Il y a ce moment où ma main n’est plus reliée à ma pensée. Elle est reliée au monde. Elle ne peut pas dire le monde. Elle n’est pas le bon outil pour ça. Mais elle veut tout écrire. Elle m’oblige à d’autres pensées. 
Ma main écrit, Ils sont tous confortablement assis, bien couverts. Propres et probablement parfumés. Ils ont des attitudes bien solennelles sous le barnum. Ma main écrit, Les ouvriers qui ont monté le barnum, est-ce qu’ils avaient des gants et des bonnets ? Il fait très froid à Auschwitz en cette saison. Ma pensée lui répond, Il fait froid à Auschwitz en toutes saisons.
Ma main veut tout écrire. Tout. Je lui reproche de n’aimer que noircir. Elle écrit, Oui. Puis, Non. Elle écrit, C’est comme ça. L’écrit, c’est noir.

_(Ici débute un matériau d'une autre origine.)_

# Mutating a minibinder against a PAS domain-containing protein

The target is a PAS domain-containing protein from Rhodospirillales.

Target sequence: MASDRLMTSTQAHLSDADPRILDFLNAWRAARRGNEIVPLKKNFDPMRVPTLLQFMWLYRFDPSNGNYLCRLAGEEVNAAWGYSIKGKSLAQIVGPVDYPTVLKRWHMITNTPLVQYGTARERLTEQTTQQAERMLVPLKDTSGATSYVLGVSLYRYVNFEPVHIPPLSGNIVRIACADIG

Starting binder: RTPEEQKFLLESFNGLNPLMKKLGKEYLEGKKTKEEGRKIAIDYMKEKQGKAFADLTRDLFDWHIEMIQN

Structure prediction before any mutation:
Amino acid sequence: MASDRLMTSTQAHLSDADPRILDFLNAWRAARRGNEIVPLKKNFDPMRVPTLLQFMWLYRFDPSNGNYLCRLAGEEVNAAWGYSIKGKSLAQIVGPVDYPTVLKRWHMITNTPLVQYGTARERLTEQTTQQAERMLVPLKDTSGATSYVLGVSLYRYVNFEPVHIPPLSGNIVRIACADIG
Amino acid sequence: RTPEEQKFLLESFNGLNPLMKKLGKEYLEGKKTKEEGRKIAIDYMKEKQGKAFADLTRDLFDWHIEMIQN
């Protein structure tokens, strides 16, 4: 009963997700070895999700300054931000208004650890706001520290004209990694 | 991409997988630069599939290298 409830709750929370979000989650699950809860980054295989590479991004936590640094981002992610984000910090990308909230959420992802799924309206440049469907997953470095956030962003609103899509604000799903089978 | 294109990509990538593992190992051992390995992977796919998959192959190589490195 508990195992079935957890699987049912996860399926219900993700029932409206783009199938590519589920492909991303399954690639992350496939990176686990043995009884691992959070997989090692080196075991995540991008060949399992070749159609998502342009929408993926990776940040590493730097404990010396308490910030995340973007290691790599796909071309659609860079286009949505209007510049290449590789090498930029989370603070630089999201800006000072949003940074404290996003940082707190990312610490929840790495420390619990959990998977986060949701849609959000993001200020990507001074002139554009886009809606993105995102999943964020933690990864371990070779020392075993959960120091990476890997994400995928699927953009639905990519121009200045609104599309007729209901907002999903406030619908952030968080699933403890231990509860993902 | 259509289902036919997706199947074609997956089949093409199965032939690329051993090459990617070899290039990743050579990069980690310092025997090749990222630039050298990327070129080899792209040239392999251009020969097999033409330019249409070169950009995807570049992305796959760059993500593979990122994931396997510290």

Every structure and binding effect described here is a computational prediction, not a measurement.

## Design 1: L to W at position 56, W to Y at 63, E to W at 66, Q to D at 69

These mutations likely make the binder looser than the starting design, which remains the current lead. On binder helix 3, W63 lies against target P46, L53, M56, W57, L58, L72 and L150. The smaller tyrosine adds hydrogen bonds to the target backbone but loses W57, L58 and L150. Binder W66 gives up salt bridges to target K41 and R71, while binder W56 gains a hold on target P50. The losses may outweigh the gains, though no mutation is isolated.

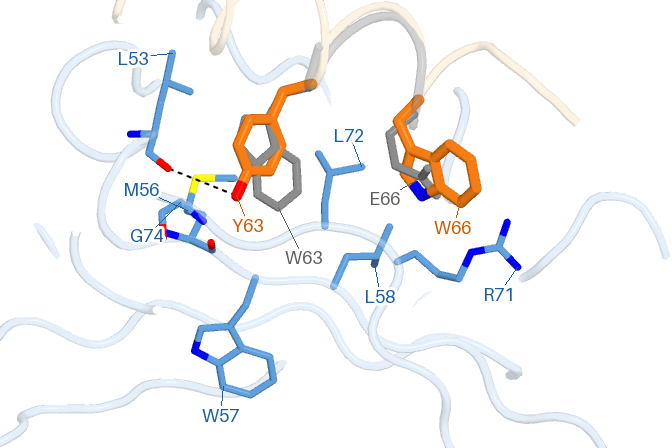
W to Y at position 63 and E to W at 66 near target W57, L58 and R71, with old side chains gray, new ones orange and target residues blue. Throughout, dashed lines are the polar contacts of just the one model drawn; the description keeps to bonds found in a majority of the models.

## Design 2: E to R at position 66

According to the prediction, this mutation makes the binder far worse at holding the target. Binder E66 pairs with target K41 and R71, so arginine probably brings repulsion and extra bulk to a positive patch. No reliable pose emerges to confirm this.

Elle écrit, A l’arrêt du tram, un homme a dit, ils annoncent 4 minutes depuis une heure. Elle écrit, La poésie est partout. Puis elle raye. Elle écrit, La vérité se trouve dans l’absurde. Je l'oblige à barrer la phrase. Ma main s'exécute. Elle griffonne, Voila,c’est toujours comme ça. Je tente de lui répondre quelque chose. Mais rien ne me vient.
Ma main écrit, Il y avait ce couple à El Cotillo. Assis à une table en terrasse face à l’océan. La femme n’aimait plus l’homme. Elle voulait qu’il parte, qu’il parte, mais que quelque chose de lui reste, reste. Pour toujours. Ça se voyait dans ses yeux à elle. Et dans ses yeux à lui, il n’y avait que du temps qui passe. Et une grande tristesse. Ma main écrit encore, Rien ne reste pour toujours. Ma pensée cherche à la contredire. La contredire. Ma main écrit, Il y a trop de choses à dire. La femme et l’homme sont partis ensemble. Ils ont croisé une connaissance, ils lui ont souri et fait un signe de la main. Ma main n’a pas vu ça. C’est un fait qu’on lui a rapporté. Elle écrit, Tout semblait normal. Ils remontaient la rue et tout semblait normal.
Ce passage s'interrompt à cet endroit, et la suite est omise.